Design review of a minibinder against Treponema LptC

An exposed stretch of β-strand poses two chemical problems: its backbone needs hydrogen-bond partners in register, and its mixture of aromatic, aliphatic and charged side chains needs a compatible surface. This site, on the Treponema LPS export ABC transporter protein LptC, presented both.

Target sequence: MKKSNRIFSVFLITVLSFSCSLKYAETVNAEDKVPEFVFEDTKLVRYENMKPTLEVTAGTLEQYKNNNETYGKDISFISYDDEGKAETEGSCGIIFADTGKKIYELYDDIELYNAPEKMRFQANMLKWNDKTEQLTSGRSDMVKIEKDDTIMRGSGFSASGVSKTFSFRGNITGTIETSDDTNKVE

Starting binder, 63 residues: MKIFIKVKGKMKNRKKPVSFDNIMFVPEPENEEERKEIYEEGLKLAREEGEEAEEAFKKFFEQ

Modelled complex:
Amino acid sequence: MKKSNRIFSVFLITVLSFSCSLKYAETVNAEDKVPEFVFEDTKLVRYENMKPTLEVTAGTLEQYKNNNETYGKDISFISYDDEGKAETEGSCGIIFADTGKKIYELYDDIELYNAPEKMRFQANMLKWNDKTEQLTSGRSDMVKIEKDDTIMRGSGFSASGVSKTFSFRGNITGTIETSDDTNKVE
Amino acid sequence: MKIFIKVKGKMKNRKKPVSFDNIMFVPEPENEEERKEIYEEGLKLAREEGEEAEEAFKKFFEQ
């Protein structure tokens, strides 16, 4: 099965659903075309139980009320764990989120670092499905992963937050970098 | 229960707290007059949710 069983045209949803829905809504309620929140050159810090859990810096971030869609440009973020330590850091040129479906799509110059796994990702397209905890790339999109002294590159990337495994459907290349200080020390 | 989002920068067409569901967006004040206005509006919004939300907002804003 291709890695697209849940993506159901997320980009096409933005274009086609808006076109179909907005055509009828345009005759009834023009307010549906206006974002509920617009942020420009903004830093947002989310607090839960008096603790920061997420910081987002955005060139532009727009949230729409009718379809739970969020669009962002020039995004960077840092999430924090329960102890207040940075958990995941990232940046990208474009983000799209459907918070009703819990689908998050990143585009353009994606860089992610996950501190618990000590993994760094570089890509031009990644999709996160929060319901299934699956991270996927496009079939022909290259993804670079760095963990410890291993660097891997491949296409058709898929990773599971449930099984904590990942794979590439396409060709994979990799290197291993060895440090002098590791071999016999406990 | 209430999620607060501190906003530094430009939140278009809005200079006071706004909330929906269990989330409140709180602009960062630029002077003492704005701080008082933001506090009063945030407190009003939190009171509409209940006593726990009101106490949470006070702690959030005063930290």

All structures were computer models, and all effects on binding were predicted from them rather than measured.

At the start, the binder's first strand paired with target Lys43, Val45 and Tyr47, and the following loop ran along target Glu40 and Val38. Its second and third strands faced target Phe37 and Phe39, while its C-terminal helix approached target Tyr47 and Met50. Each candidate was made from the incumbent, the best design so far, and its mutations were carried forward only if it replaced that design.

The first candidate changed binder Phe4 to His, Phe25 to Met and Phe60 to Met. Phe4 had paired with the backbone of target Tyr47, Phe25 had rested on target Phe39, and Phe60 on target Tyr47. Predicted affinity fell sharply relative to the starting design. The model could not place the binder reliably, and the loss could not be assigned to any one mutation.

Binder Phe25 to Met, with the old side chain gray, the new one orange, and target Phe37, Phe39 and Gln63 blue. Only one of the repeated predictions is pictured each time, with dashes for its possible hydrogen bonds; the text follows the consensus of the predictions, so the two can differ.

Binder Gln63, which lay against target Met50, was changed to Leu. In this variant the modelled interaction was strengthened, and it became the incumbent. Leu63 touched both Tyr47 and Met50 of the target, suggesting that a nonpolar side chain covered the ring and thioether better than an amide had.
# # #
» **Prompt**: Write the lines out again exactly, from the one containing "Binder Phe25 to" through the last line of the records, and include no other lines.

» **Response**:
Binder Phe25 to Met, with the old side chain gray, the new one orange, and target Phe37, Phe39 and Gln63 blue. Only one of the repeated predictions is pictured each time, with dashes for its possible hydrogen bonds; the text follows the consensus of the predictions, so the two can differ.

Binder Gln63, which lay against target Met50, was changed to Leu. In this variant the modelled interaction was strengthened, and it became the incumbent. Leu63 touched both Tyr47 and Met50 of the target, suggesting that a nonpolar side chain covered the ring and thioether better than an amide had.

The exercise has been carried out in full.